Extracted records:
++++++++++++++++++++

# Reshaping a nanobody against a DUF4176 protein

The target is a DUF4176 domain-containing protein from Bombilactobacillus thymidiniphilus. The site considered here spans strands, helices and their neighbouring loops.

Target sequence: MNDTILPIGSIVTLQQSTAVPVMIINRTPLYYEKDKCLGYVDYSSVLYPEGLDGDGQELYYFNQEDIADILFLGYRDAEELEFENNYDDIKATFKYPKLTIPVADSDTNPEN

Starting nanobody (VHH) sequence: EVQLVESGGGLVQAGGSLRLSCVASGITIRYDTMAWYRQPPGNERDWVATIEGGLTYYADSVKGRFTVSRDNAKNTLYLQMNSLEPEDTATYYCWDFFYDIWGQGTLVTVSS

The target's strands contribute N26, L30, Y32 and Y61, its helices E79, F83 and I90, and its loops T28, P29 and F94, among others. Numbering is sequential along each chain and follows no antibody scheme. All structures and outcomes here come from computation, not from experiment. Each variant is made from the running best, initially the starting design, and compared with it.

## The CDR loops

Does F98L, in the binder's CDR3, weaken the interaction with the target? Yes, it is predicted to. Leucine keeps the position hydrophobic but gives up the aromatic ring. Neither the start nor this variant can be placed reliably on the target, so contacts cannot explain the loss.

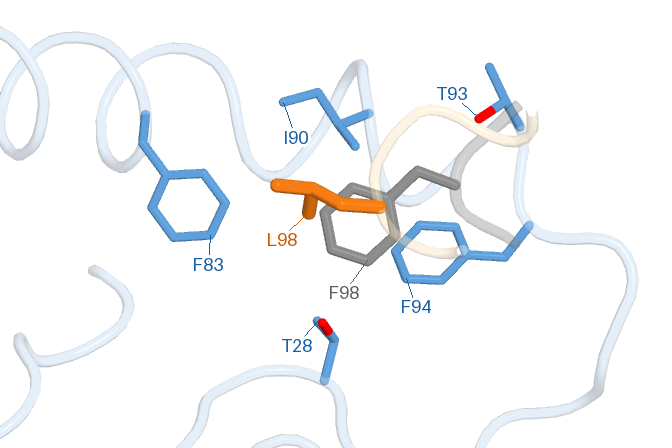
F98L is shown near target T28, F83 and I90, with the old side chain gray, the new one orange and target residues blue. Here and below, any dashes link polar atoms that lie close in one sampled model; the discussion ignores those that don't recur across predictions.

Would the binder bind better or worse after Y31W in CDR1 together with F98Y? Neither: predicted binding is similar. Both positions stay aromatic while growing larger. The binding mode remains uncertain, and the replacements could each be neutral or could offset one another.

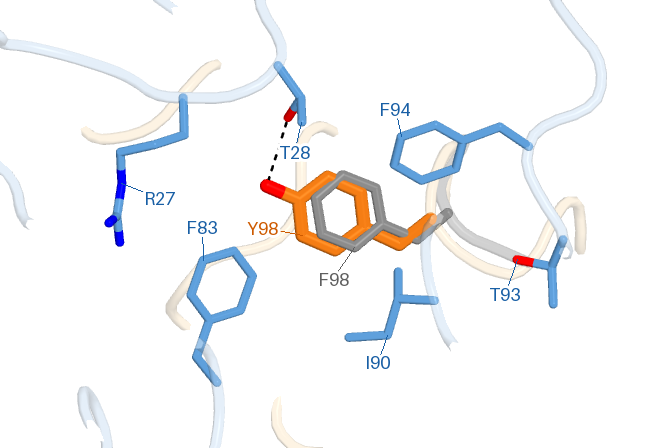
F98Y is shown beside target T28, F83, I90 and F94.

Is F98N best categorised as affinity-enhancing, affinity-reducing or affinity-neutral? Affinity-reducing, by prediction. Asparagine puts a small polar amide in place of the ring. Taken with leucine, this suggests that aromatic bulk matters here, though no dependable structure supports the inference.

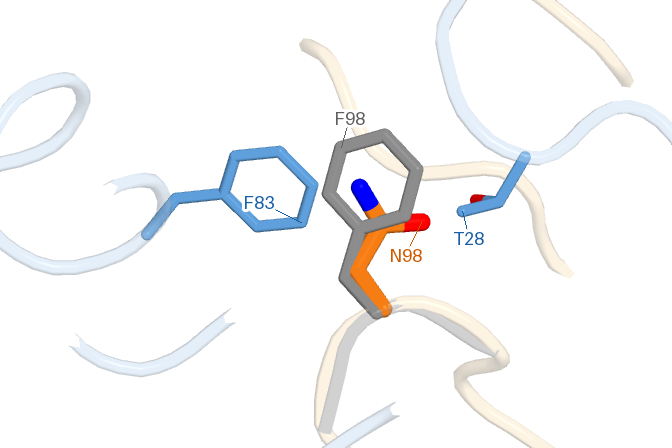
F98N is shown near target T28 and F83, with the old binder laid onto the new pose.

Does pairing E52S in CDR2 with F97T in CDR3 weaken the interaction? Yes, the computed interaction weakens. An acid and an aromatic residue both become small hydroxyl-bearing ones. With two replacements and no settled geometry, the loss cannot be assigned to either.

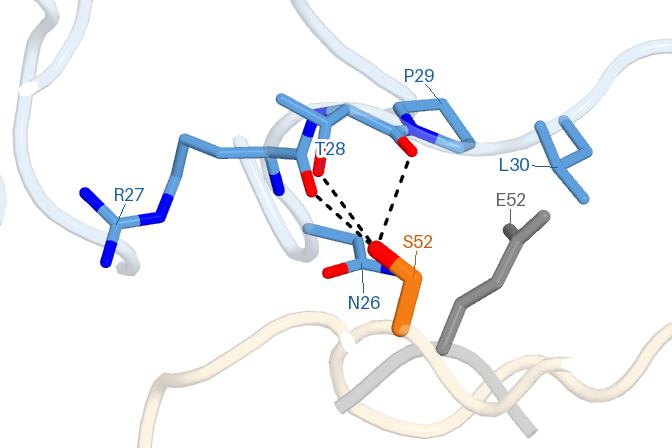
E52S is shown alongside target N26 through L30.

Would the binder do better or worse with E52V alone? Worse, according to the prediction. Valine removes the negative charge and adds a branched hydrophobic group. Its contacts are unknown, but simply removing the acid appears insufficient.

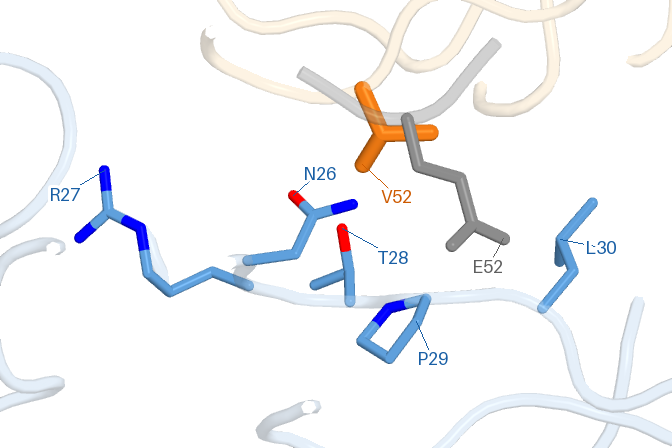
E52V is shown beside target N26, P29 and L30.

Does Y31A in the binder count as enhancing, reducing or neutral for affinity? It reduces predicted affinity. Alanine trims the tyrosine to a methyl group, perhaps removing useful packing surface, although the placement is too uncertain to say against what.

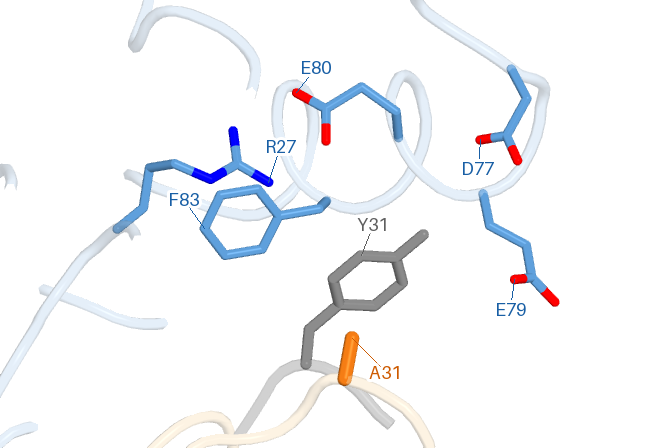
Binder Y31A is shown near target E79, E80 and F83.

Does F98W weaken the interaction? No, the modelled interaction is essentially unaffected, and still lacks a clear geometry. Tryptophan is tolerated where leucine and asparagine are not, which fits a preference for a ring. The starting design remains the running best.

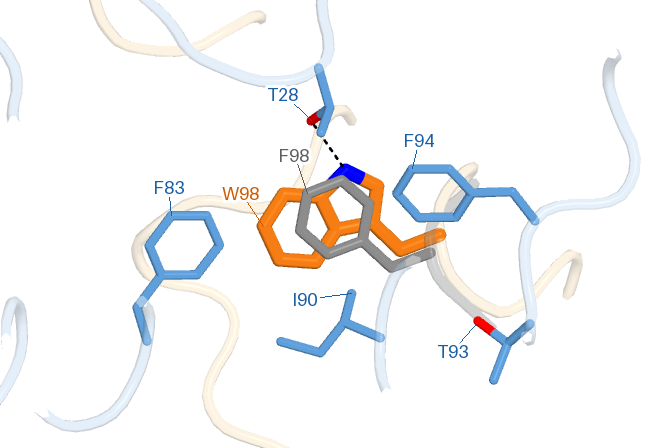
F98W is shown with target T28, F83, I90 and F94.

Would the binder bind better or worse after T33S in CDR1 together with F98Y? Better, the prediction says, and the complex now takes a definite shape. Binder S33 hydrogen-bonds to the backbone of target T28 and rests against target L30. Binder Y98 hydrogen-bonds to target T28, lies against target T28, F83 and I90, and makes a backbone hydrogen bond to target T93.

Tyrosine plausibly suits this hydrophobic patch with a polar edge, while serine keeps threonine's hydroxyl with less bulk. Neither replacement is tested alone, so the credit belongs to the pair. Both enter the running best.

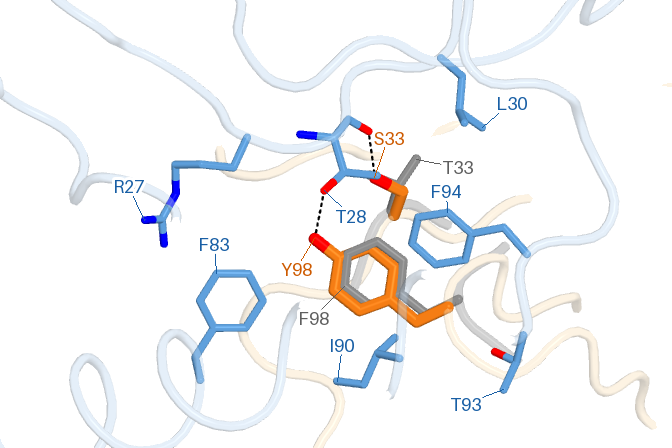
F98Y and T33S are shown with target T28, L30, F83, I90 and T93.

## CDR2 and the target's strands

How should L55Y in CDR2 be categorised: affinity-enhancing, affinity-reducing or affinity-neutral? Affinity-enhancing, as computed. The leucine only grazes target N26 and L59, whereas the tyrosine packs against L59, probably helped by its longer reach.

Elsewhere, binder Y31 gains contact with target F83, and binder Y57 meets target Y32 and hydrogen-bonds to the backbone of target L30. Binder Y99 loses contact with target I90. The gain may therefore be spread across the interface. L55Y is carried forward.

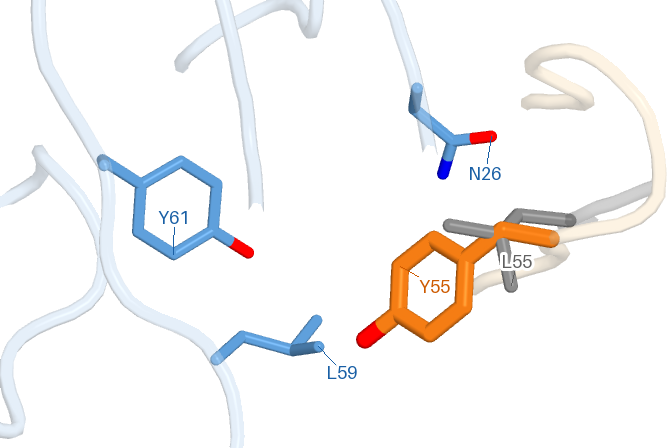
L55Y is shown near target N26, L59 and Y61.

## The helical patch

++++++++++++++++++++

§ EXERCISE AIM:
Reply with one number, the count of lines in the entries that hold the string "sequence".

§ ANSWER TO THIS TASK:
2